## Supplied entries
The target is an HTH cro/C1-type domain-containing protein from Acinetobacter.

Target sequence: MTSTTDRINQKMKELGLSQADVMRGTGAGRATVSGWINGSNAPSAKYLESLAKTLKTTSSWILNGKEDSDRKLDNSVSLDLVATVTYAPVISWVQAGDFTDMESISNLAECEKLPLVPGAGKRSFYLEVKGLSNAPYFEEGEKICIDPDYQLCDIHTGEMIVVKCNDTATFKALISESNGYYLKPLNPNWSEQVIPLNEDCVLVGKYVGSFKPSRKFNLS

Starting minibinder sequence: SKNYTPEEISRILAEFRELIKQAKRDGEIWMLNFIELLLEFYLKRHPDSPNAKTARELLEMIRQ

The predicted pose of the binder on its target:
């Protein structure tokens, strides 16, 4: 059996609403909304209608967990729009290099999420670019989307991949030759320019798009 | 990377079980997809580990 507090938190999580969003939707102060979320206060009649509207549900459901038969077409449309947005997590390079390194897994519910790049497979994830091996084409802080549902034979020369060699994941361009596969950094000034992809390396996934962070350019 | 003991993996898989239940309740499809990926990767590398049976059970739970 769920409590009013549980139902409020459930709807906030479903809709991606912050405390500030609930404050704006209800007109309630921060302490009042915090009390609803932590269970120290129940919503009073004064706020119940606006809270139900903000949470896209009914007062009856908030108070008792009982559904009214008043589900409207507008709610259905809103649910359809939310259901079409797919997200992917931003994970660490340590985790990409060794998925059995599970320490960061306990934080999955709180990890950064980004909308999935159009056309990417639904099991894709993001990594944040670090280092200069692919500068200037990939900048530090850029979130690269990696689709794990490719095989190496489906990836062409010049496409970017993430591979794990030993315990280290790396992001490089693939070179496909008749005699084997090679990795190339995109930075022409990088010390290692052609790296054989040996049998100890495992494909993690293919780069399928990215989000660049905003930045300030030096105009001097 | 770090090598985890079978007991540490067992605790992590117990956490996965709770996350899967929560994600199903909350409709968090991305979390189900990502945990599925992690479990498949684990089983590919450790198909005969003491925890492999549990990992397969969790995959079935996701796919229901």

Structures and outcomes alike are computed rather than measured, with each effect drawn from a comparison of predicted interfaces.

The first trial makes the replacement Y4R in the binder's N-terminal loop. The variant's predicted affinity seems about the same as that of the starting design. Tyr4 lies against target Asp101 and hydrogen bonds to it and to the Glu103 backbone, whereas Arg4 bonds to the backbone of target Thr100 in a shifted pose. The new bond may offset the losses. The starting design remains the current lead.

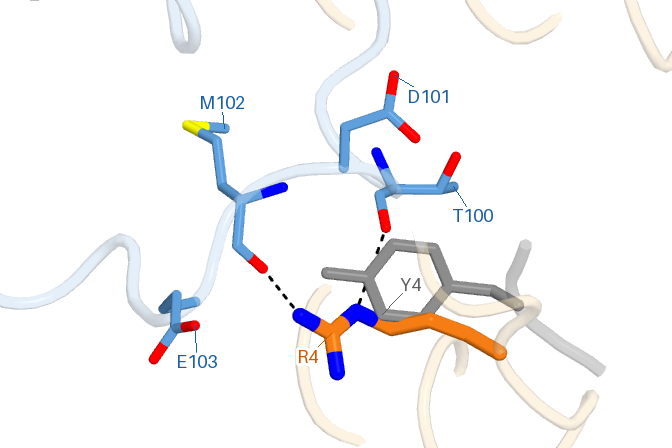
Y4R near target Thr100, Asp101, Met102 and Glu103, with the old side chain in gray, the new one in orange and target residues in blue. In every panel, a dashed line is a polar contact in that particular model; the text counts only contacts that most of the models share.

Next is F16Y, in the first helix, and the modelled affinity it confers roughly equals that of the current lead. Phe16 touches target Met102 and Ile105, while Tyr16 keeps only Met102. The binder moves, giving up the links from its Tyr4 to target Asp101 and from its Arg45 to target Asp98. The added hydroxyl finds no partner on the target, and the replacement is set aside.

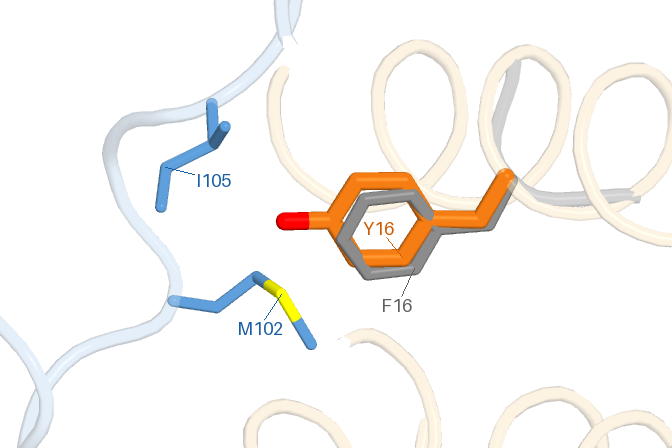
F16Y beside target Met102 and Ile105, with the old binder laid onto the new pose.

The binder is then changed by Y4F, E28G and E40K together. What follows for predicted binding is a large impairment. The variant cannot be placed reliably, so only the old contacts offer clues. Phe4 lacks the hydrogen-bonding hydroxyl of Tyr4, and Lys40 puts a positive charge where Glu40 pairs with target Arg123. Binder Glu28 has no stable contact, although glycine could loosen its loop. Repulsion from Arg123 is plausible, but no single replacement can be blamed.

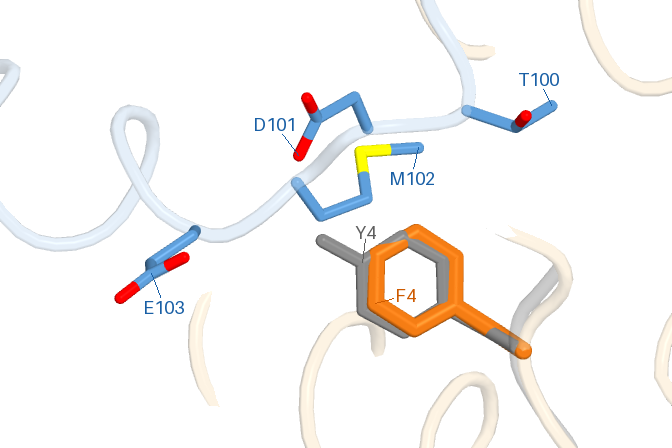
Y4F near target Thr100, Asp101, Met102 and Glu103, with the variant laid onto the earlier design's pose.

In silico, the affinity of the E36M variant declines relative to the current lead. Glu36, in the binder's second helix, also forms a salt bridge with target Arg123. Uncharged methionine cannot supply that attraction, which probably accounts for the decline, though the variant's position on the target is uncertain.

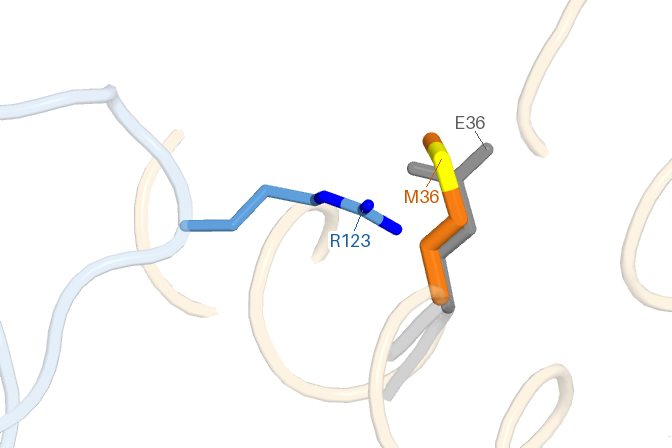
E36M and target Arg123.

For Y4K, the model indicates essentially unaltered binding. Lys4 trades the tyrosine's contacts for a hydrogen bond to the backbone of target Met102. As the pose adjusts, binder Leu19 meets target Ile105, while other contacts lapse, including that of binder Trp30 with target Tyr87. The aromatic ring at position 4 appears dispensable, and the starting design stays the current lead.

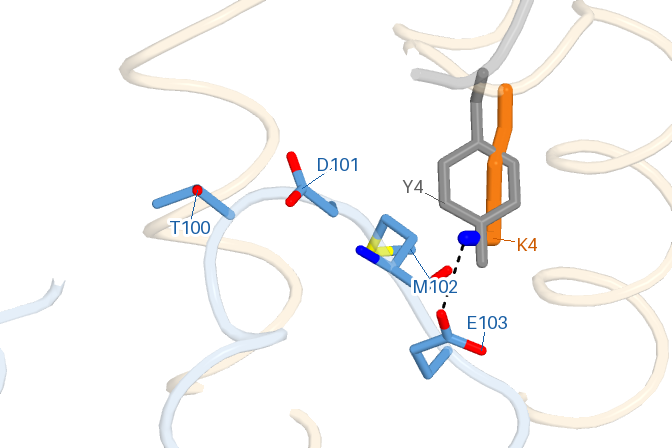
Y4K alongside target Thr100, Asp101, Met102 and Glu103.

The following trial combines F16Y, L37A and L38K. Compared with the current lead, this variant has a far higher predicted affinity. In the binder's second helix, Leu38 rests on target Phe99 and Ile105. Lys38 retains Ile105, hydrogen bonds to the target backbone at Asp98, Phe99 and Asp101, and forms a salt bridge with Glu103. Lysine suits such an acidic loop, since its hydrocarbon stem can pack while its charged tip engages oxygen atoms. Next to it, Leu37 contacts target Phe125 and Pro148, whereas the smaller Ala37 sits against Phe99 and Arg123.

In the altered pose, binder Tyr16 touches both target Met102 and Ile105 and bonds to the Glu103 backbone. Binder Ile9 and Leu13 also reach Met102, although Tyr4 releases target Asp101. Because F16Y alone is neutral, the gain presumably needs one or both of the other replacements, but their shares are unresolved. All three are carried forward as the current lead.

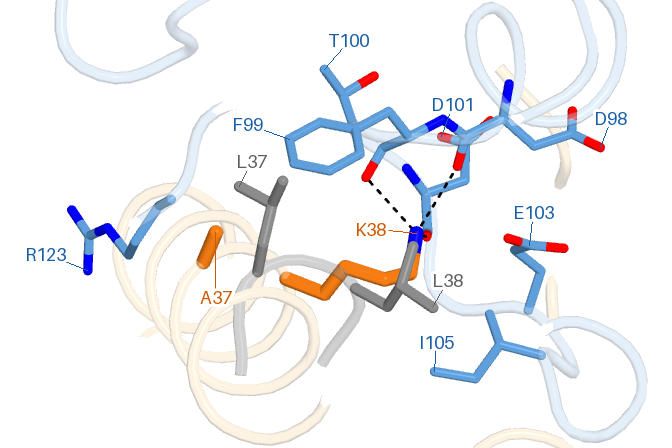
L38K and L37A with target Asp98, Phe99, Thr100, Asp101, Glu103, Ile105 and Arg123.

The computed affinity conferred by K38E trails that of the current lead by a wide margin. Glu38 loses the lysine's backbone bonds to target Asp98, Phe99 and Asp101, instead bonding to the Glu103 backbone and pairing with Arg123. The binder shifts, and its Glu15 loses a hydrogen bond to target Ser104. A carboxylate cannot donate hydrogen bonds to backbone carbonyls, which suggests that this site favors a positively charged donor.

## What to produce
Could you output the entire listing verbatim while omitting its pictures?

## Response for this exercise
The target is an HTH cro/C1-type domain-containing protein from Acinetobacter.

Target sequence: MTSTTDRINQKMKELGLSQADVMRGTGAGRATVSGWINGSNAPSAKYLESLAKTLKTTSSWILNGKEDSDRKLDNSVSLDLVATVTYAPVISWVQAGDFTDMESISNLAECEKLPLVPGAGKRSFYLEVKGLSNAPYFEEGEKICIDPDYQLCDIHTGEMIVVKCNDTATFKALISESNGYYLKPLNPNWSEQVIPLNEDCVLVGKYVGSFKPSRKFNLS

Starting minibinder sequence: SKNYTPEEISRILAEFRELIKQAKRDGEIWMLNFIELLLEFYLKRHPDSPNAKTARELLEMIRQ

The predicted pose of the binder on its target:
């Protein structure tokens, strides 16, 4: 059996609403909304209608967990729009290099999420670019989307991949030759320019798009 | 990377079980997809580990 507090938190999580969003939707102060979320206060009649509207549900459901038969077409449309947005997590390079390194897994519910790049497979994830091996084409802080549902034979020369060699994941361009596969950094000034992809390396996934962070350019 | 003991993996898989239940309740499809990926990767590398049976059970739970 769920409590009013549980139902409020459930709807906030479903809709991606912050405390500030609930404050704006209800007109309630921060302490009042915090009390609803932590269970120290129940919503009073004064706020119940606006809270139900903000949470896209009914007062009856908030108070008792009982559904009214008043589900409207507008709610259905809103649910359809939310259901079409797919997200992917931003994970660490340590985790990409060794998925059995599970320490960061306990934080999955709180990890950064980004909308999935159009056309990417639904099991894709993001990594944040670090280092200069692919500068200037990939900048530090850029979130690269990696689709794990490719095989190496489906990836062409010049496409970017993430591979794990030993315990280290790396992001490089693939070179496909008749005699084997090679990795190339995109930075022409990088010390290692052609790296054989040996049998100890495992494909993690293919780069399928990215989000660049905003930045300030030096105009001097 | 770090090598985890079978007991540490067992605790992590117990956490996965709770996350899967929560994600199903909350409709968090991305979390189900990502945990599925992690479990498949684990089983590919450790198909005969003491925890492999549990990992397969969790995959079935996701796919229901």

Structures and outcomes alike are computed rather than measured, with each effect drawn from a comparison of predicted interfaces.

The first trial makes the replacement Y4R in the binder's N-terminal loop. The variant's predicted affinity seems about the same as that of the starting design. Tyr4 lies against target Asp101 and hydrogen bonds to it and to the Glu103 backbone, whereas Arg4 bonds to the backbone of target Thr100 in a shifted pose. The new bond may offset the losses. The starting design remains the current lead.

Y4R near target Thr100, Asp101, Met102 and Glu103, with the old side chain in gray, the new one in orange and target residues in blue. In every panel, a dashed line is a polar contact in that particular model; the text counts only contacts that most of the models share.

Next is F16Y, in the first helix, and the modelled affinity it confers roughly equals that of the current lead. Phe16 touches target Met102 and Ile105, while Tyr16 keeps only Met102. The binder moves, giving up the links from its Tyr4 to target Asp101 and from its Arg45 to target Asp98. The added hydroxyl finds no partner on the target, and the replacement is set aside.

F16Y beside target Met102 and Ile105, with the old binder laid onto the new pose.

The binder is then changed by Y4F, E28G and E40K together. What follows for predicted binding is a large impairment. The variant cannot be placed reliably, so only the old contacts offer clues. Phe4 lacks the hydrogen-bonding hydroxyl of Tyr4, and Lys40 puts a positive charge where Glu40 pairs with target Arg123. Binder Glu28 has no stable contact, although glycine could loosen its loop. Repulsion from Arg123 is plausible, but no single replacement can be blamed.

Y4F near target Thr100, Asp101, Met102 and Glu103, with the variant laid onto the earlier design's pose.

In silico, the affinity of the E36M variant declines relative to the current lead. Glu36, in the binder's second helix, also forms a salt bridge with target Arg123. Uncharged methionine cannot supply that attraction, which probably accounts for the decline, though the variant's position on the target is uncertain.

E36M and target Arg123.

For Y4K, the model indicates essentially unaltered binding. Lys4 trades the tyrosine's contacts for a hydrogen bond to the backbone of target Met102. As the pose adjusts, binder Leu19 meets target Ile105, while other contacts lapse, including that of binder Trp30 with target Tyr87. The aromatic ring at position 4 appears dispensable, and the starting design stays the current lead.

Y4K alongside target Thr100, Asp101, Met102 and Glu103.

The following trial combines F16Y, L37A and L38K. Compared with the current lead, this variant has a far higher predicted affinity. In the binder's second helix, Leu38 rests on target Phe99 and Ile105. Lys38 retains Ile105, hydrogen bonds to the target backbone at Asp98, Phe99 and Asp101, and forms a salt bridge with Glu103. Lysine suits such an acidic loop, since its hydrocarbon stem can pack while its charged tip engages oxygen atoms. Next to it, Leu37 contacts target Phe125 and Pro148, whereas the smaller Ala37 sits against Phe99 and Arg123.

In the altered pose, binder Tyr16 touches both target Met102 and Ile105 and bonds to the Glu103 backbone. Binder Ile9 and Leu13 also reach Met102, although Tyr4 releases target Asp101. Because F16Y alone is neutral, the gain presumably needs one or both of the other replacements, but their shares are unresolved. All three are carried forward as the current lead.

L38K and L37A with target Asp98, Phe99, Thr100, Asp101, Glu103, Ile105 and Arg123.

The computed affinity conferred by K38E trails that of the current lead by a wide margin. Glu38 loses the lysine's backbone bonds to target Asp98, Phe99 and Asp101, instead bonding to the Glu103 backbone and pairing with Arg123. The binder shifts, and its Glu15 loses a hydrogen bond to target Ser104. A carboxylate cannot donate hydrogen bonds to backbone carbonyls, which suggests that this site favors a positively charged donor.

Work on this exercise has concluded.